The Martin Agency will hold a private service for him today; a public one is scheduled for Jan. 3 in Richmond, at a location to be announced.

Today and tomorrow, we’ll look back on the career of Mike Hughes:

If he were a patient man, Mike Hughes might have turned to architecture for a career.

Instead, he helped fast-track a small Southern ad agency into a top-tier, nationally-known communications firm.

He’s president of The Martin Agency, named 2010 “Agency of the Year” by ADWEEK. That magazine called him one of the industry’s nine best creative directors, while its competitor, Advertising Age, heralded Martin as fourth best agency in the industry.

If his firm’s client list reads like a Who’s Who of the institutions permeating popular culture today, that’s because Hughes and company worked overtime to inject them into America’s mainstream consciousness.

Think of the GEICO caveman and its diminutive gecko. The UPS white board. And the Walmart mantra that urges us to save money and live better.

Chances are, Mike Hughes had a hand in each.

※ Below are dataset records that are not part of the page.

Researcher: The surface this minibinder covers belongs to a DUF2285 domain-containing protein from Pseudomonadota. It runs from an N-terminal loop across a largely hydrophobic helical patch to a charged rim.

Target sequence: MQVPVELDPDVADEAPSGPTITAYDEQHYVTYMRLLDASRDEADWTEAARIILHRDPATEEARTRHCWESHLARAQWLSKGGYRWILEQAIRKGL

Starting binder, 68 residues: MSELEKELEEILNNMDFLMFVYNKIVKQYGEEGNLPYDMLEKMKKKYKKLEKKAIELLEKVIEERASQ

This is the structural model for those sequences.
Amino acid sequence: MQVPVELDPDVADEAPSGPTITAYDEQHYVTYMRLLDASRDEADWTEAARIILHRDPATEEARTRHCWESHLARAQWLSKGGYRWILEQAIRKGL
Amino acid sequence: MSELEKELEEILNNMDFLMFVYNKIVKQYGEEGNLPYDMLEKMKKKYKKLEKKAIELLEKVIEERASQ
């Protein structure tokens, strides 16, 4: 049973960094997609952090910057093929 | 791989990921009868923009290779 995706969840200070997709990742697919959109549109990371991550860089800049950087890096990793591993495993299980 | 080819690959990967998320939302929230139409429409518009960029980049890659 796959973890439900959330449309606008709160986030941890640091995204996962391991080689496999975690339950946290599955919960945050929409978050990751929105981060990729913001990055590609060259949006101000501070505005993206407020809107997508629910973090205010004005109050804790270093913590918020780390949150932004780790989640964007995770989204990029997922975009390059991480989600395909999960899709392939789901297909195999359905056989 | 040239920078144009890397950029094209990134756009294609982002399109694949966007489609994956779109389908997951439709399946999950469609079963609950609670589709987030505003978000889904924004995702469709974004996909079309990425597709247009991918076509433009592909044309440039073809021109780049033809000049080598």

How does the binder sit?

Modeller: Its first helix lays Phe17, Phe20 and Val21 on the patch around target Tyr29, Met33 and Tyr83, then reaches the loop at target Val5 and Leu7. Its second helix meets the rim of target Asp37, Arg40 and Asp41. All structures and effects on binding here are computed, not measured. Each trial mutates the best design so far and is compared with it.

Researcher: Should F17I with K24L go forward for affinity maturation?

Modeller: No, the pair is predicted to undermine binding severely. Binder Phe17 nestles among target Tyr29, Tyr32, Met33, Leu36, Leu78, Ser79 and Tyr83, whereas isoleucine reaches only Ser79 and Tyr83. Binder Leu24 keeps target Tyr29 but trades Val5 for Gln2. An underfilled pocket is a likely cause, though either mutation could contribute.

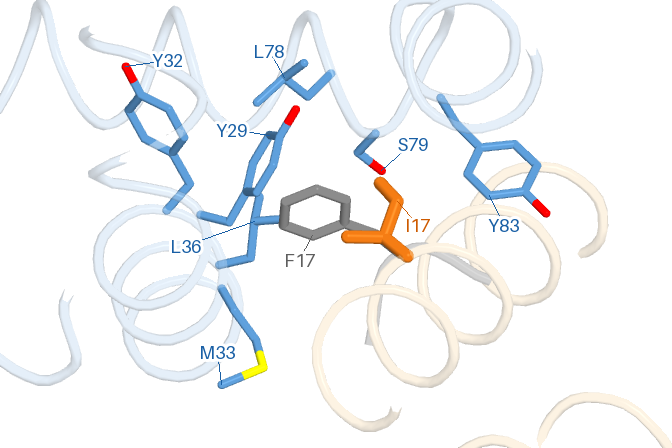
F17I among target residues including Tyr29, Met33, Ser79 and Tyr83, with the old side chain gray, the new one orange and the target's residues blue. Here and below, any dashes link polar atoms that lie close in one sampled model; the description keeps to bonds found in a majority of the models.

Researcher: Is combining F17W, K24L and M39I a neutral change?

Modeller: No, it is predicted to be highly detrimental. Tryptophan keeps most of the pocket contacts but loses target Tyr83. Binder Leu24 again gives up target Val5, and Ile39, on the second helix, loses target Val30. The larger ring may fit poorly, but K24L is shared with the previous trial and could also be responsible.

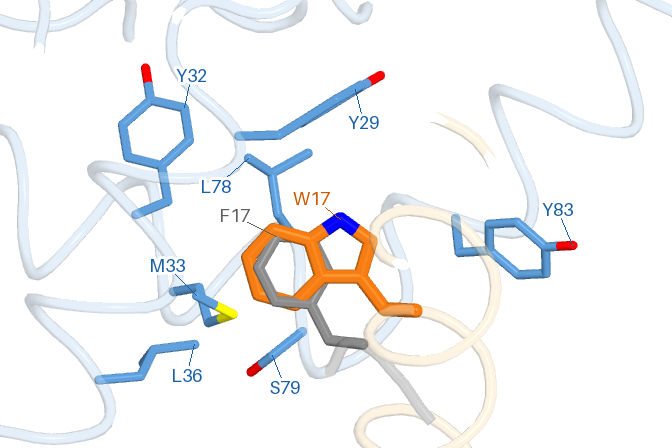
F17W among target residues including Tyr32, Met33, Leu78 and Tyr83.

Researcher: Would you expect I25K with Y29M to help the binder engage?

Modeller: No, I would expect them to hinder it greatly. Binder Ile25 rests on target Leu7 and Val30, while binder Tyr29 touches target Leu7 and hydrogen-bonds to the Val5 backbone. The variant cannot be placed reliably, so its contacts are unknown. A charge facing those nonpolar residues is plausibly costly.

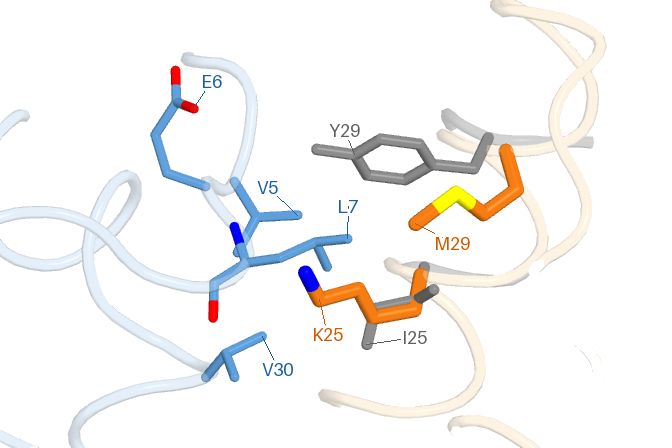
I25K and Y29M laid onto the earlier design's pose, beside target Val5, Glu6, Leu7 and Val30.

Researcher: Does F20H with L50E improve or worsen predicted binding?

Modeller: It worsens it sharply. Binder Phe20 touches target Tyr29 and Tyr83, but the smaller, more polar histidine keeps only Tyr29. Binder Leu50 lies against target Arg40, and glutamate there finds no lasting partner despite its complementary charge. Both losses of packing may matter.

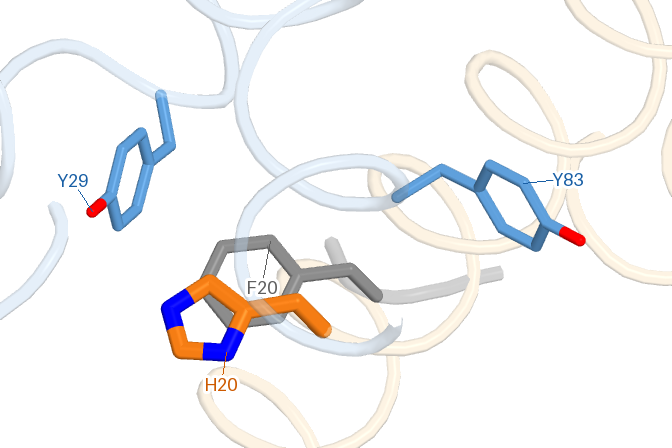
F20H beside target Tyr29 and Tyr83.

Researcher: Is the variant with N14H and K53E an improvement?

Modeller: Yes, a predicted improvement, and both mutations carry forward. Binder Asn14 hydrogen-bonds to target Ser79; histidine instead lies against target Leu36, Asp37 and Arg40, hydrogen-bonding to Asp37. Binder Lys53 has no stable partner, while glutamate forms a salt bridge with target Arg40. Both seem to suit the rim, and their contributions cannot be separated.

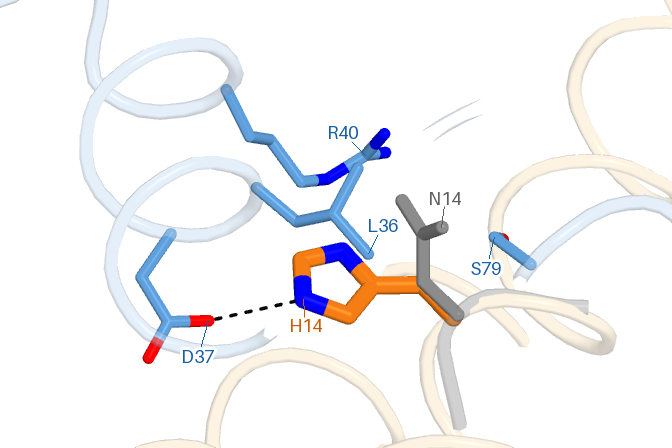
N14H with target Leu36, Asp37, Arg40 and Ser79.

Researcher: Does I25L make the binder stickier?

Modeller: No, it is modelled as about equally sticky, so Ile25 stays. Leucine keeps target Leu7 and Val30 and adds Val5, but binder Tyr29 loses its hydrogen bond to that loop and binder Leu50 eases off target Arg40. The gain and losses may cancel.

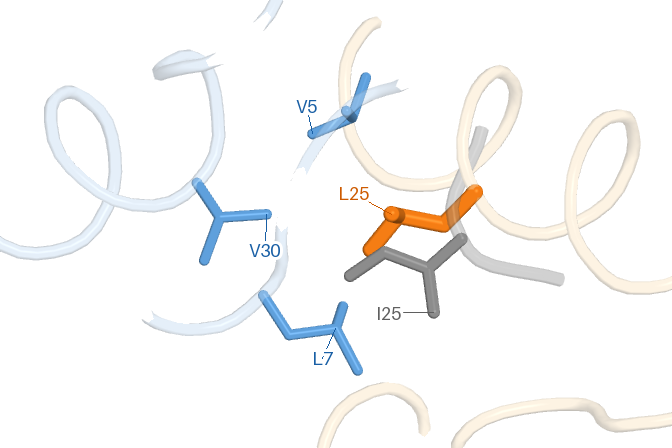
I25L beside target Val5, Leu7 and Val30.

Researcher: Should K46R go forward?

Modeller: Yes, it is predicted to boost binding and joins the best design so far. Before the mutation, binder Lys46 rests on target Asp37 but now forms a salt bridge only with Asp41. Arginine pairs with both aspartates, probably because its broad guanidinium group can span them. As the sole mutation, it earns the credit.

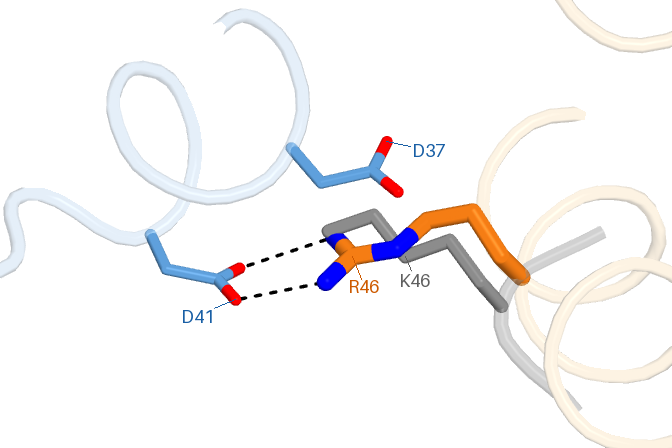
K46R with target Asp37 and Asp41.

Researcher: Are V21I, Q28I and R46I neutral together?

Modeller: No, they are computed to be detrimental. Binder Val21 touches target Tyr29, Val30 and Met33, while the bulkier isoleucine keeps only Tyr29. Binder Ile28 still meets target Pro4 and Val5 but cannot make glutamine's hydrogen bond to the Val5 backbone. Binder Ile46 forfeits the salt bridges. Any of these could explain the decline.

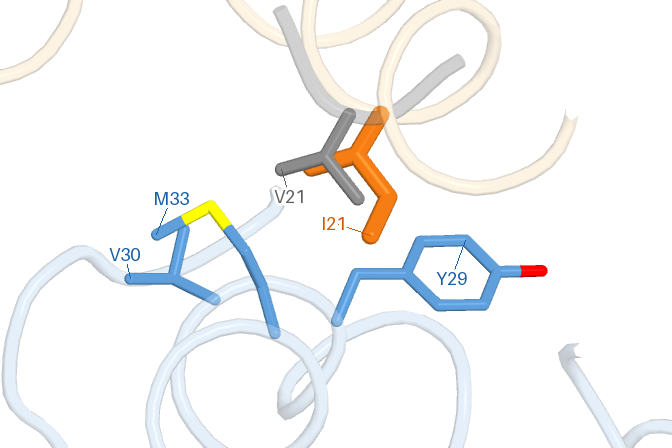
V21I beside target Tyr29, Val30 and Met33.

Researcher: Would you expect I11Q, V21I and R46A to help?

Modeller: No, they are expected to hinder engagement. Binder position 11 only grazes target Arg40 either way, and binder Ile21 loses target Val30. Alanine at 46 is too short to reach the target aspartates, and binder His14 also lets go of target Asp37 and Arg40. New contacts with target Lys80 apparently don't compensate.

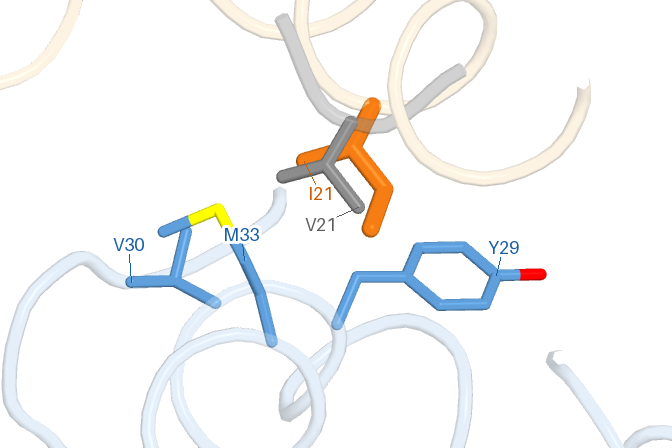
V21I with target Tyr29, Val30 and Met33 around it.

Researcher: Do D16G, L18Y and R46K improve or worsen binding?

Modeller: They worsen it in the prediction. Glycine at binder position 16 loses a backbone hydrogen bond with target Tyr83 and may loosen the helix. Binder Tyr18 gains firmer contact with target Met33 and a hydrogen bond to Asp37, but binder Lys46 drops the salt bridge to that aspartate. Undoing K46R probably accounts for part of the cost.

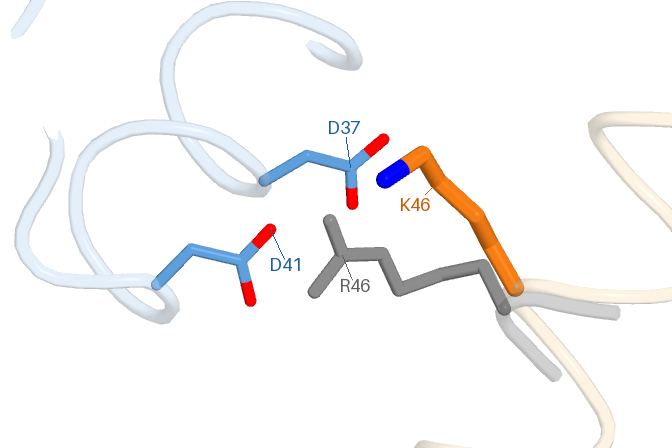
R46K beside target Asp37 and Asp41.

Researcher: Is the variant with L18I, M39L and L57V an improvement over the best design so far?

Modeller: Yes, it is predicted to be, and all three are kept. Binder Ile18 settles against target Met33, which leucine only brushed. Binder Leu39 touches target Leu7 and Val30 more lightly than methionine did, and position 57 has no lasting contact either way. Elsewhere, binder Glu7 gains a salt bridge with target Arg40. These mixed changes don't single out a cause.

“If we had patience, we’d be architects,” he said. “But ad people are impatient people. We’re remembered much more for our successes than our failures. And unlike architects, our unsuccessful work disappears.”

He got his start in Richmond, Va. An English major at Washington & Lee, he turned reporter for the Richmond Times-Dispatch and News Leader upon graduation. “I thought I wanted to be the features editor at Life magazine,” he said. “But that meant moving to New York, and I was nervous about that.”

In the early ‘70s, he started making the rounds at local ad agencies, looking for a job as a copywriter. He interviewed with Harry Jacobs at Cargill Wilson & Acree, but got turned down. He talked with Dave Martin at Martin and Woltz. No dice. Finally, he spoke with Larry Kaplan, copy chief at the Clinton E. Frank Agency – and bingo – he was hired.

By then he was in his twenties. He began to take huge steps across town, working at one agency and then another, eighteen months at a stretch. Then, when Harry Jacobs offered him a job at the firm he and Dave Martin had formed, he took it.

“When I showed up, I thought I’d be a copywriter,” he said. “But Harry showed me a piece of paper that said ‘Associate Creative Director.’”

“He told me: ‘Develop an eighteen-month plan.’”

The Martin Agency would never be the same.